Повар понимающе кивнул головой и последовал за генералом, за ним и все остальные. Так они прошли по всему городу. Впереди, выпятив грудь и высоко задрав голову, перевязанную бечевкой, катился на колесиках Атьдва, за ним шел повар; он махал половником и широко открывал рот, как будто хотел откусить голову генералу. Чистильщик сапог постукивал щетками и, изредка вынимая банку с кремом, подносил ее к носу, щелкал от удовольствия языком, закрывал банку и снова клал в карман. Дворник нес на плече метлу, а садовник, который шел сзади, щелкал ножницами и отстригал от метлы прутик за прутиком. Хранитель царского платья держался за концы шарфа: а вдруг потеряется. Последним шел банщик. В руках у него была мочалка и мыльница.
В доме Матрешки не ожидали таких гостей. Каждый занимался своим делом: Аленка вышивала новый ковер, дочери-матрешки убирались в комнате, хозяйка готовила обед, а Петрушка и Ванька-Встанька возились во дворе. Петрушка первым заметил генерала.
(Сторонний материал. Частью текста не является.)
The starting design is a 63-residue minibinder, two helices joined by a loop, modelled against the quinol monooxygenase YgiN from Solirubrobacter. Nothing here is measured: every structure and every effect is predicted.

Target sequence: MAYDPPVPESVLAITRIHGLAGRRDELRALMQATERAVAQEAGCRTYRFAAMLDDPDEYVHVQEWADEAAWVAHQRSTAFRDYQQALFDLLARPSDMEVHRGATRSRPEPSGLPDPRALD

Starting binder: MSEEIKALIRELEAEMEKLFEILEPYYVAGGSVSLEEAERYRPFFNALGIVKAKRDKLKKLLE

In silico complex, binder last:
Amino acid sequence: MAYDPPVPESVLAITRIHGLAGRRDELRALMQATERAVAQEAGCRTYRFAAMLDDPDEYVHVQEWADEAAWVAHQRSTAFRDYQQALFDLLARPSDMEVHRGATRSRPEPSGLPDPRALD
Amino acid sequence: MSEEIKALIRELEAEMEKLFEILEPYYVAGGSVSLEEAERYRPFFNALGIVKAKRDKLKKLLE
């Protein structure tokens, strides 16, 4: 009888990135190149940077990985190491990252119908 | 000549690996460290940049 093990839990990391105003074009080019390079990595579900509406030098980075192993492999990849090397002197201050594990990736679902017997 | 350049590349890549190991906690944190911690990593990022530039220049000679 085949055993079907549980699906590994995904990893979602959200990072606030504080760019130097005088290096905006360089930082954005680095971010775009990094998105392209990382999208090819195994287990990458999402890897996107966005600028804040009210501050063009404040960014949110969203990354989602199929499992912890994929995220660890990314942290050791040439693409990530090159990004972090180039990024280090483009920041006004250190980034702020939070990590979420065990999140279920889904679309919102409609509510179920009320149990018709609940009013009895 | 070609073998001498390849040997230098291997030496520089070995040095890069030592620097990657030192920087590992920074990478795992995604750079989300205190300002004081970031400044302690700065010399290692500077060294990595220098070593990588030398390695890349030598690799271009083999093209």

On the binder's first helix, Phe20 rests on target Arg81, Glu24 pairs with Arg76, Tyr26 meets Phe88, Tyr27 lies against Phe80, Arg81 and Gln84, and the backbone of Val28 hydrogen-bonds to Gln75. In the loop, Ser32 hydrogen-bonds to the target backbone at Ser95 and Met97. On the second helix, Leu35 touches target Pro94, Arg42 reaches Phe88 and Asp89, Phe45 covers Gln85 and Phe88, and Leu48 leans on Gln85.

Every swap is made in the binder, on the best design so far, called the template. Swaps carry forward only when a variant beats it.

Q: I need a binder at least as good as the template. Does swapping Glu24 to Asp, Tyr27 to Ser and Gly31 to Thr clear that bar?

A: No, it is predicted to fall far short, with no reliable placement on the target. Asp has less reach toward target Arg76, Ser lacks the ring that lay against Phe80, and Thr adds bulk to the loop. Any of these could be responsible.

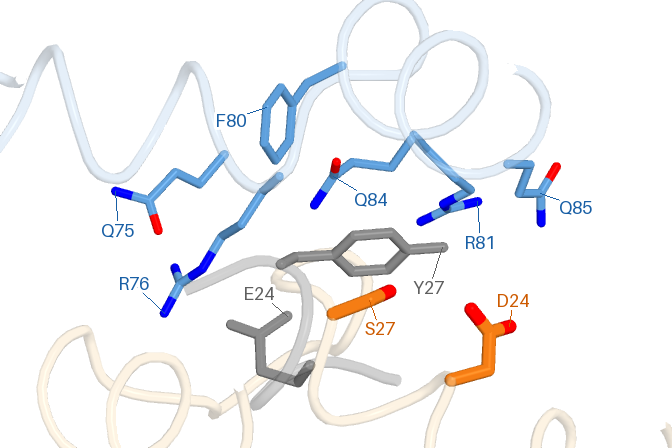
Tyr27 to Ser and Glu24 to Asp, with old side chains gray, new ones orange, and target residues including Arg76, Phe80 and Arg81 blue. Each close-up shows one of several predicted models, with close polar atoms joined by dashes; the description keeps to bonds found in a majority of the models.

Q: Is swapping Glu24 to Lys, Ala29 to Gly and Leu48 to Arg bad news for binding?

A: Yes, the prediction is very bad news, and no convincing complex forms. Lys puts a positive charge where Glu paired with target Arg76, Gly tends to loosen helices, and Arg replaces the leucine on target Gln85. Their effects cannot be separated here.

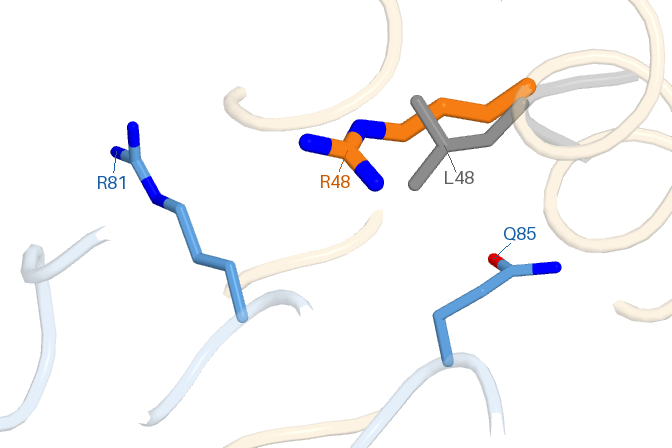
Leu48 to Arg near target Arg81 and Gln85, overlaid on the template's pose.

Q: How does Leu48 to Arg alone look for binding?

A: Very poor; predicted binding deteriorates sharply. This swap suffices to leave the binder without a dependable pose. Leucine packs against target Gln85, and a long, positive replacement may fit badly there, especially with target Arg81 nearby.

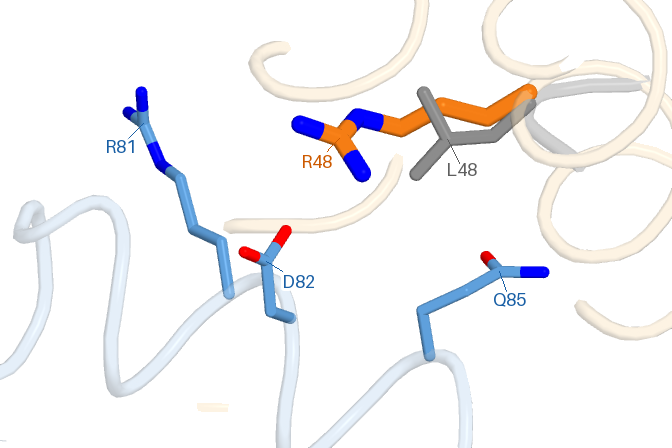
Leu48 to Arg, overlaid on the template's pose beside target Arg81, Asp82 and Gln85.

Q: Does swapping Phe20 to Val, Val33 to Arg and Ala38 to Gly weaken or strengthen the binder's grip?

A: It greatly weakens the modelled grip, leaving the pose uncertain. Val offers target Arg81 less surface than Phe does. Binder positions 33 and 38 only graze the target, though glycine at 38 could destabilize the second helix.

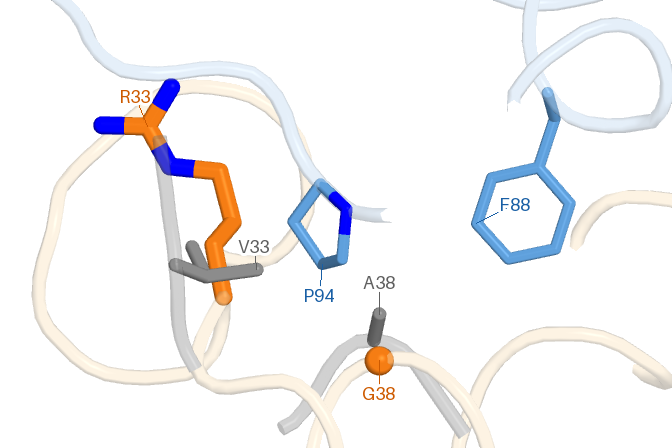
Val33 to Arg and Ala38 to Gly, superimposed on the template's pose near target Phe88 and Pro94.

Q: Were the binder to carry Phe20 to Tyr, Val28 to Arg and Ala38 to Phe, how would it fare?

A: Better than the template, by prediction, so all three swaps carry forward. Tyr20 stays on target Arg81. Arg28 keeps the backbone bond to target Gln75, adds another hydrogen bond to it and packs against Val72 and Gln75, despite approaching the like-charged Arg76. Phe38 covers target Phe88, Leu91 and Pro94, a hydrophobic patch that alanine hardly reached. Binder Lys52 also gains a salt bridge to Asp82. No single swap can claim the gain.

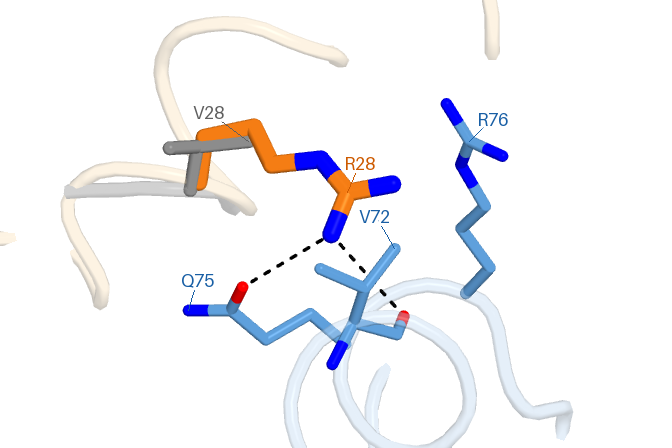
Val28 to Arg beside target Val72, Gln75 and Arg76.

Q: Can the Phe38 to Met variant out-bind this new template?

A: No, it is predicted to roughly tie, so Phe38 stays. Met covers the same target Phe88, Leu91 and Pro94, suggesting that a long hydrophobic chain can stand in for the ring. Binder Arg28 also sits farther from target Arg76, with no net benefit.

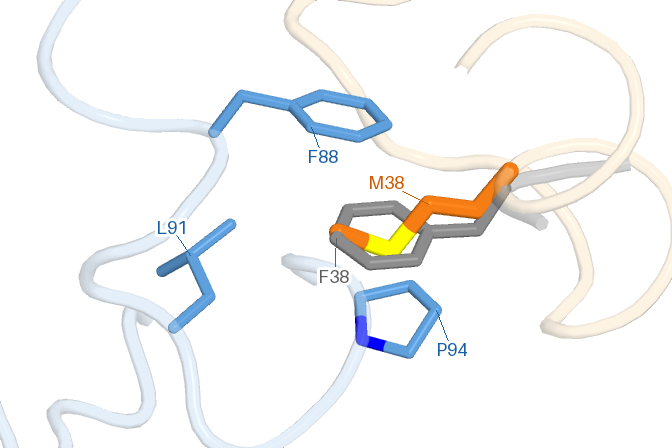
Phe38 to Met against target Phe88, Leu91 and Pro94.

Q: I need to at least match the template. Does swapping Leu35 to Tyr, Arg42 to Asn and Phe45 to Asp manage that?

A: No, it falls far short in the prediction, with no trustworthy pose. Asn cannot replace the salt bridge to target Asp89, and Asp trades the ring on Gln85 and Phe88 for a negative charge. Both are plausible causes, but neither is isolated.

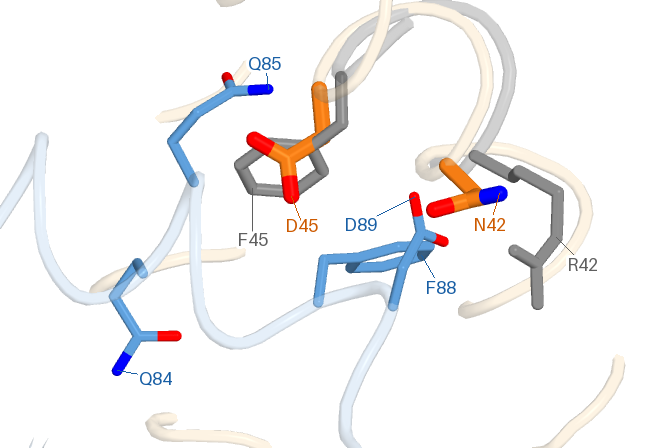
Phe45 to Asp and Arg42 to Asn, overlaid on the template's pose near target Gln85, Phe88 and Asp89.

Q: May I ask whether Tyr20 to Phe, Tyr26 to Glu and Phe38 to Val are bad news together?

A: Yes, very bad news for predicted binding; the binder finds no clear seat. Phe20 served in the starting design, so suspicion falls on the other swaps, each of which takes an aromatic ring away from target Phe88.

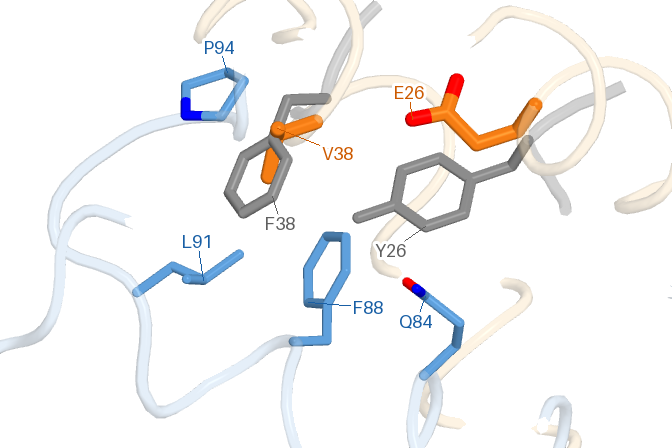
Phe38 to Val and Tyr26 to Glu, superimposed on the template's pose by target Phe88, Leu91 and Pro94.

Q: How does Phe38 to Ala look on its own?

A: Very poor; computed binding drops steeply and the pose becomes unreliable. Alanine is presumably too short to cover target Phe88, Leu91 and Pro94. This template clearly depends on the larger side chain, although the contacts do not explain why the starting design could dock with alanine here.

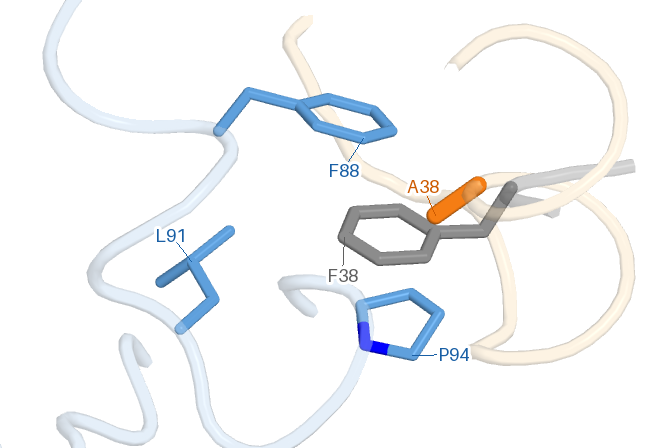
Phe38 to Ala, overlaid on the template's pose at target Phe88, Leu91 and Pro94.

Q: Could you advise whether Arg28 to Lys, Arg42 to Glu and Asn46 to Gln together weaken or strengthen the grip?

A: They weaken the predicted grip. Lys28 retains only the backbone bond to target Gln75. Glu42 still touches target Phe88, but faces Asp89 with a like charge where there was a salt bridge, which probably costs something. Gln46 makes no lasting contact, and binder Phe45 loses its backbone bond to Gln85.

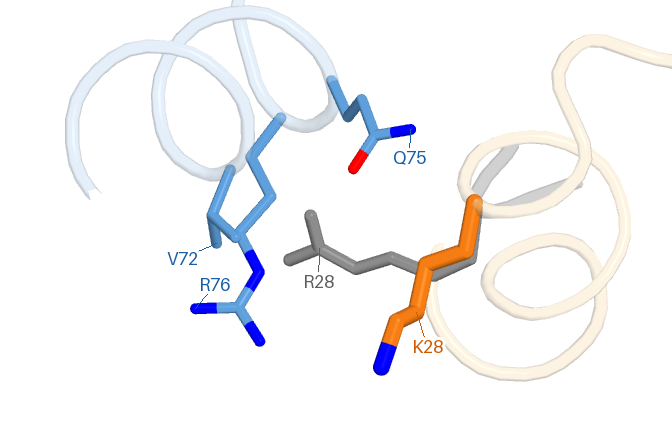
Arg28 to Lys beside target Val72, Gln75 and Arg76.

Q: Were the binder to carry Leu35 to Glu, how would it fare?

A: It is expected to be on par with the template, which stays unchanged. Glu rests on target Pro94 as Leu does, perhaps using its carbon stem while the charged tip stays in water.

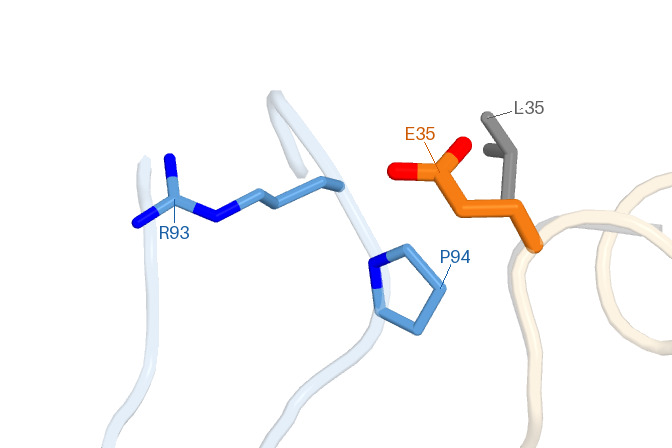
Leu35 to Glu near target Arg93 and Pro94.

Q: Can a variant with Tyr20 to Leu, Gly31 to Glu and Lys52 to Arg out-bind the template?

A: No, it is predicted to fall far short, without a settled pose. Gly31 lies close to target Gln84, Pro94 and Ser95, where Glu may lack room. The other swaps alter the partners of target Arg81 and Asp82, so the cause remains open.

— Это за мной, — сказал он.
— Прячься, — ответил Ванька-Встанька. — Лучше всего на чердаке. Авось, не найдут.
Мальчик взлетел по лестнице на чердак. А Ванька-Встанька, передвигаясь на руках, вполз в комнату. «Мне тоже нужно спрятаться. Вдруг генерал пришел за мной. Узнал, что меня унесли со свалки», — подумал он. Но генерал уже давно позабыл про Ваньку-Встаньку и, увидев его, только брезгливо поморщился.
— Уйди с дороги!
Но тот не шевелился. Атьдва изо всех сил толкнул его. Ванька-Встанька упал, но тут же поднялся.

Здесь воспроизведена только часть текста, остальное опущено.